▶ Instructions for the task
For the data that follows, report how many lines contain the word "strand", and nothing else.

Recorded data
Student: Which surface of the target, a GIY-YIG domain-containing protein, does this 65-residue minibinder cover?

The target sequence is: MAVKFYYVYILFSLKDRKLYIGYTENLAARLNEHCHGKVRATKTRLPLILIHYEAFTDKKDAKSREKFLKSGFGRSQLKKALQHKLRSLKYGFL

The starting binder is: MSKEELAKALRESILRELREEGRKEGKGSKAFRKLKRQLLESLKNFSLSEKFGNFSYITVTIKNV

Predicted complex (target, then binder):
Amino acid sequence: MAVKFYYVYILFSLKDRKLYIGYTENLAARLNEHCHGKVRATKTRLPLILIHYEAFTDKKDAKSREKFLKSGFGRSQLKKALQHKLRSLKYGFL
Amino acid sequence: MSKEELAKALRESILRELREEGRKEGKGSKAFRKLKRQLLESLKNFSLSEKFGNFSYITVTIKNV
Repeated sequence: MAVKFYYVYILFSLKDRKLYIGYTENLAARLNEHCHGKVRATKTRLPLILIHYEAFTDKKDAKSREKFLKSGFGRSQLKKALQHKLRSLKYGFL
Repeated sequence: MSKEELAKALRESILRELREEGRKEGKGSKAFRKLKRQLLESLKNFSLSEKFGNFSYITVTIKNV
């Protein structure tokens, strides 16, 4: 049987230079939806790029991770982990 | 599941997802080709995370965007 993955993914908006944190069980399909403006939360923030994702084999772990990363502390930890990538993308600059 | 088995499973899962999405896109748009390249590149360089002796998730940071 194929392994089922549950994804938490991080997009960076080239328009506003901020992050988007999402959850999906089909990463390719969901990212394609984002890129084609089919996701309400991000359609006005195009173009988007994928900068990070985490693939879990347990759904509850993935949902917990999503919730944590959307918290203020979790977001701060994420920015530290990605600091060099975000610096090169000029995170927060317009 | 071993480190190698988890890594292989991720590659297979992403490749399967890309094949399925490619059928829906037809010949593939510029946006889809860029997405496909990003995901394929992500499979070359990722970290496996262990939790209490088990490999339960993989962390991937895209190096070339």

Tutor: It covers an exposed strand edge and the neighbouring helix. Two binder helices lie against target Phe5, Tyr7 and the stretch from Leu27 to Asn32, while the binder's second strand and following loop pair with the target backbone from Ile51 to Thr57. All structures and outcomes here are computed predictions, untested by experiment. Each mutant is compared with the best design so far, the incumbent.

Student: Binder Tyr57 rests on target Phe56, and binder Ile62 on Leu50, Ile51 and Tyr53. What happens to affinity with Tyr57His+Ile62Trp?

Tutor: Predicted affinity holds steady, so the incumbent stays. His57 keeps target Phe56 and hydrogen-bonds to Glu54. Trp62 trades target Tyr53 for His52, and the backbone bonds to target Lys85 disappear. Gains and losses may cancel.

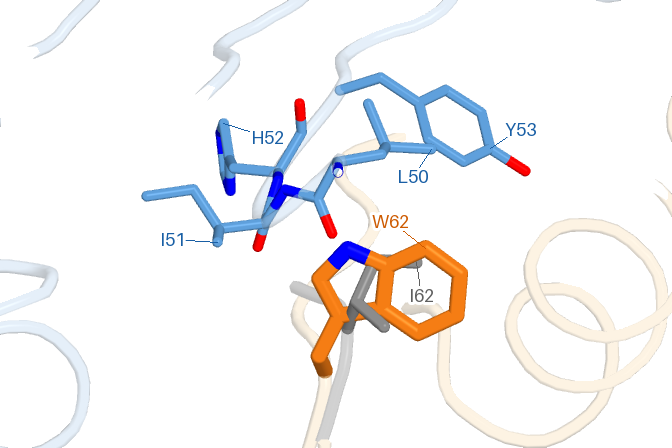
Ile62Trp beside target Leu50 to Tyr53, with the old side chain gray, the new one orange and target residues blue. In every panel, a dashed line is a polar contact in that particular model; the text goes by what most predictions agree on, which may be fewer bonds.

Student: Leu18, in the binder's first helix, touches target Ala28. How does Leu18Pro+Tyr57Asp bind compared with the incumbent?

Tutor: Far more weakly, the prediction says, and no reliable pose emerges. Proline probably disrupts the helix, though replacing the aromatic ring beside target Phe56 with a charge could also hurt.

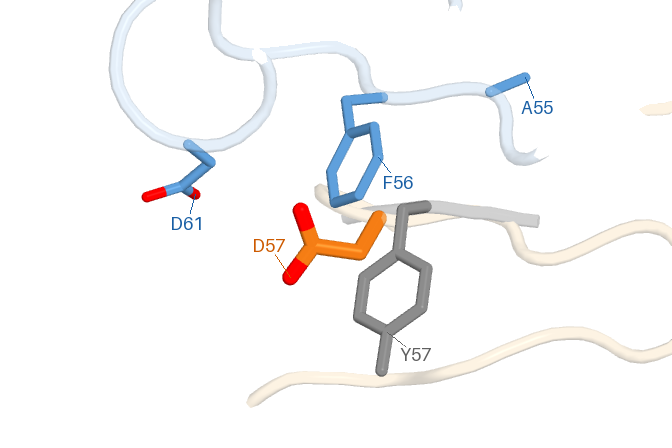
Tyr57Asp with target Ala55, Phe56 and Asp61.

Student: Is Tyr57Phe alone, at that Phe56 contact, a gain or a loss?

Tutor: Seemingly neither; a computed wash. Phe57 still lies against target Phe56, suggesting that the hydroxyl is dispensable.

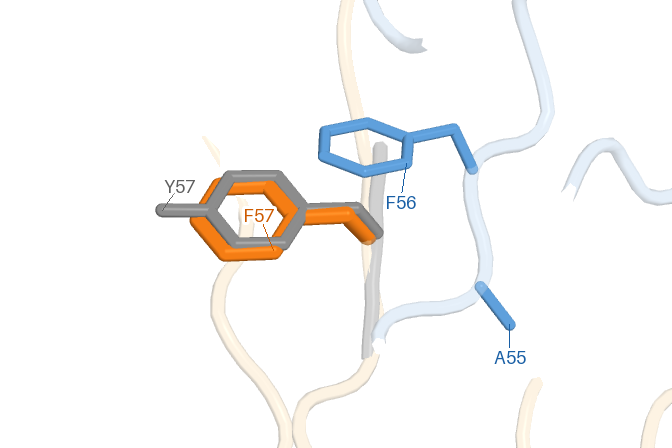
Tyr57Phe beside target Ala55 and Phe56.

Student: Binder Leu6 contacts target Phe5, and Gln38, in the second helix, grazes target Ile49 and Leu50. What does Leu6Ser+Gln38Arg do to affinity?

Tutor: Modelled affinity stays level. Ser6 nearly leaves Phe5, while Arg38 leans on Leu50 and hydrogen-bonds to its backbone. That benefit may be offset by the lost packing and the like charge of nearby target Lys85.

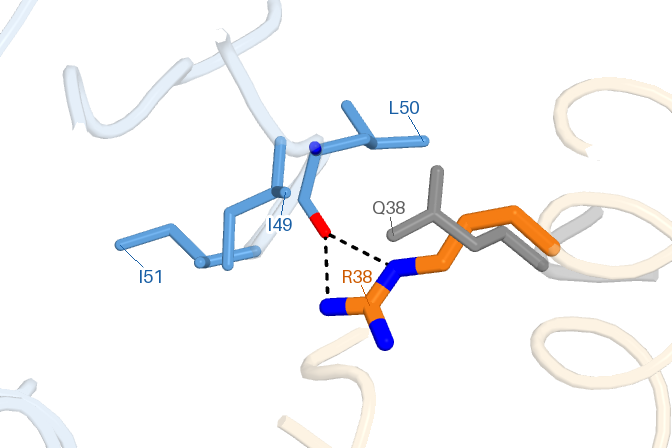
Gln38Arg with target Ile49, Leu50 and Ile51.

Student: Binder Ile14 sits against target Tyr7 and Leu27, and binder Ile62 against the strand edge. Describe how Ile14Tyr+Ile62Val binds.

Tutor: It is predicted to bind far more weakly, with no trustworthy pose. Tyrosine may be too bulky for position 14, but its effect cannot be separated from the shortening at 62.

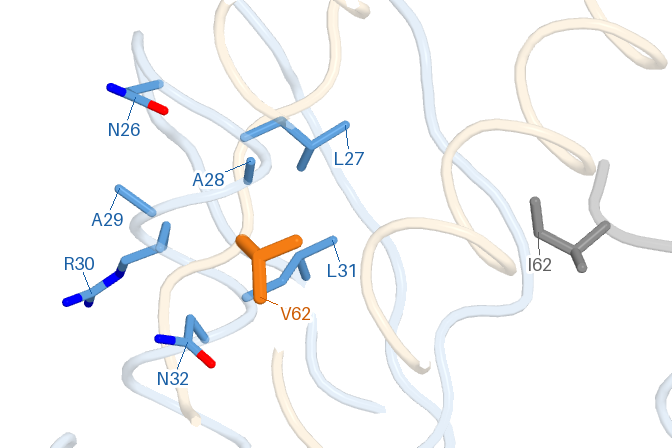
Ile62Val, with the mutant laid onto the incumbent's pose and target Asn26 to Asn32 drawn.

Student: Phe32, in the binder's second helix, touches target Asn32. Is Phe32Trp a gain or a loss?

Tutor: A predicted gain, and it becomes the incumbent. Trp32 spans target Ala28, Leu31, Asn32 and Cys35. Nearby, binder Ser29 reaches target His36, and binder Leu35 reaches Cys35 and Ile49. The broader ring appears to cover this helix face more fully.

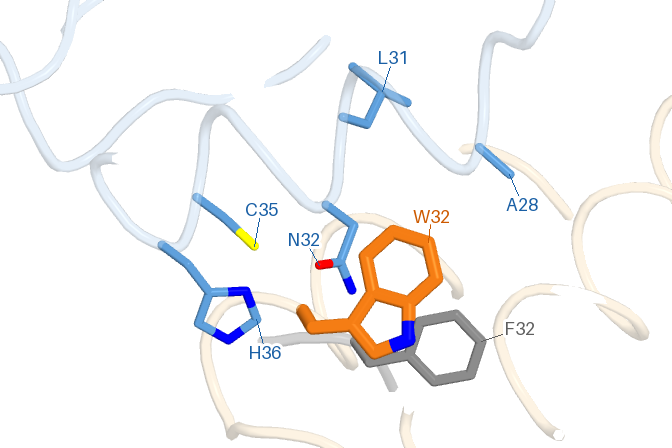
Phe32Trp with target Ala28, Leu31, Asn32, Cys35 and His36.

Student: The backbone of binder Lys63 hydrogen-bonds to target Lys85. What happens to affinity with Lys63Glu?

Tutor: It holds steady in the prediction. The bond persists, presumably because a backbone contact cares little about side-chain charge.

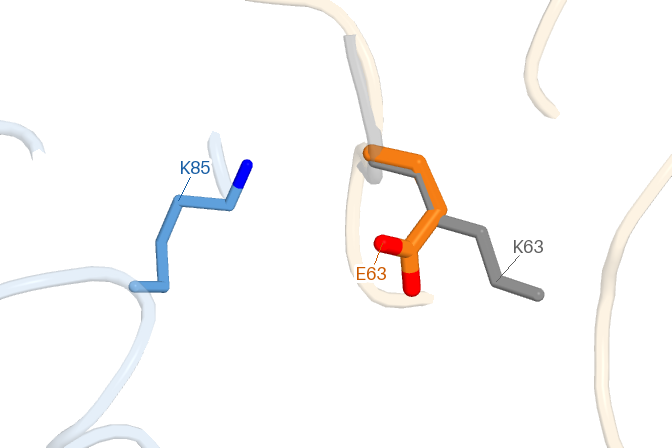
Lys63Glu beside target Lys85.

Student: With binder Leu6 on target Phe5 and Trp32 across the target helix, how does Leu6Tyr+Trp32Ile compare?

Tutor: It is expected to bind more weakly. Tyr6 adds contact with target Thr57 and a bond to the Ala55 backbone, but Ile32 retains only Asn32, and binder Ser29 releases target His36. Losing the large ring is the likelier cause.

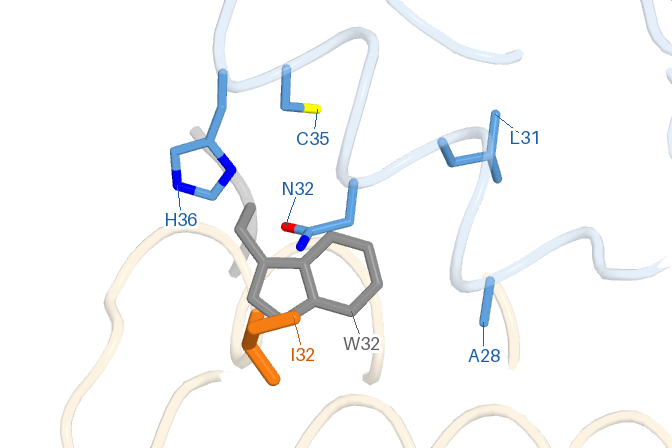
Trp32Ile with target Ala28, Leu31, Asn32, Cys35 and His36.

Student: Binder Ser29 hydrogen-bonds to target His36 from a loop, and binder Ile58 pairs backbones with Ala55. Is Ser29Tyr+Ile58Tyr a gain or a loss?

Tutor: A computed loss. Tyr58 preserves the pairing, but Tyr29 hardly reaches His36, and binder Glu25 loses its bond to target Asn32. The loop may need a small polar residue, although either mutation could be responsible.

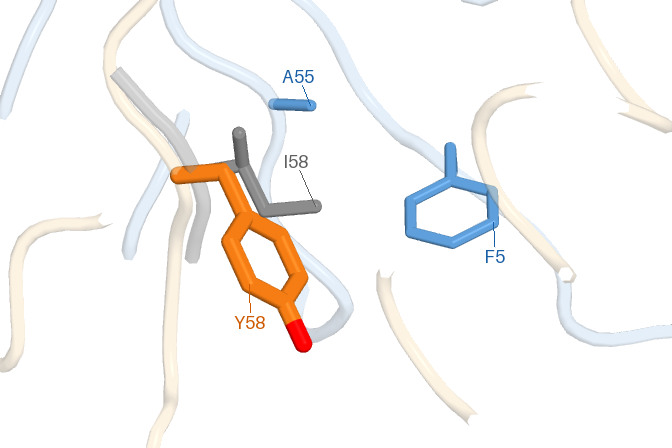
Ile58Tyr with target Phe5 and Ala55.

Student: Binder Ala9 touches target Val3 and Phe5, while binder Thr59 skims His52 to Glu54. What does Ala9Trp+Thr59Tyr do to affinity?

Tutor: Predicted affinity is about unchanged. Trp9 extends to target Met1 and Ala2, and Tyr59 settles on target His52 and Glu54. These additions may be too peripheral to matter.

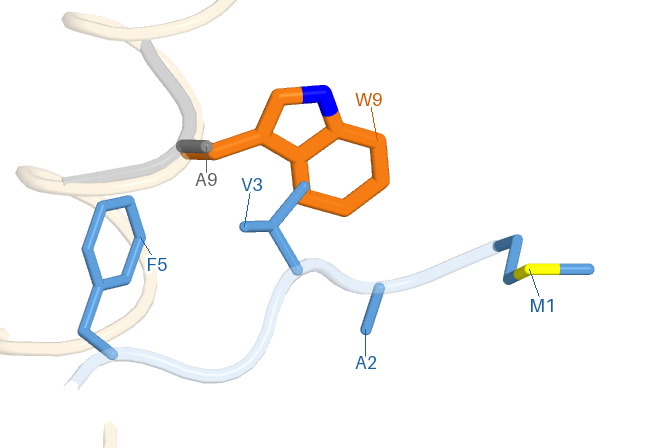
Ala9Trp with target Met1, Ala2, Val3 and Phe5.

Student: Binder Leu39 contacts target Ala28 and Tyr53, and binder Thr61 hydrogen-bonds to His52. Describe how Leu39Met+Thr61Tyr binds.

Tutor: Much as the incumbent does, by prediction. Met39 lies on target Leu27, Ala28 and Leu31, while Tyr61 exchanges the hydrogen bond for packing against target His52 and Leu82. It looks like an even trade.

▶ Answer to the problem
2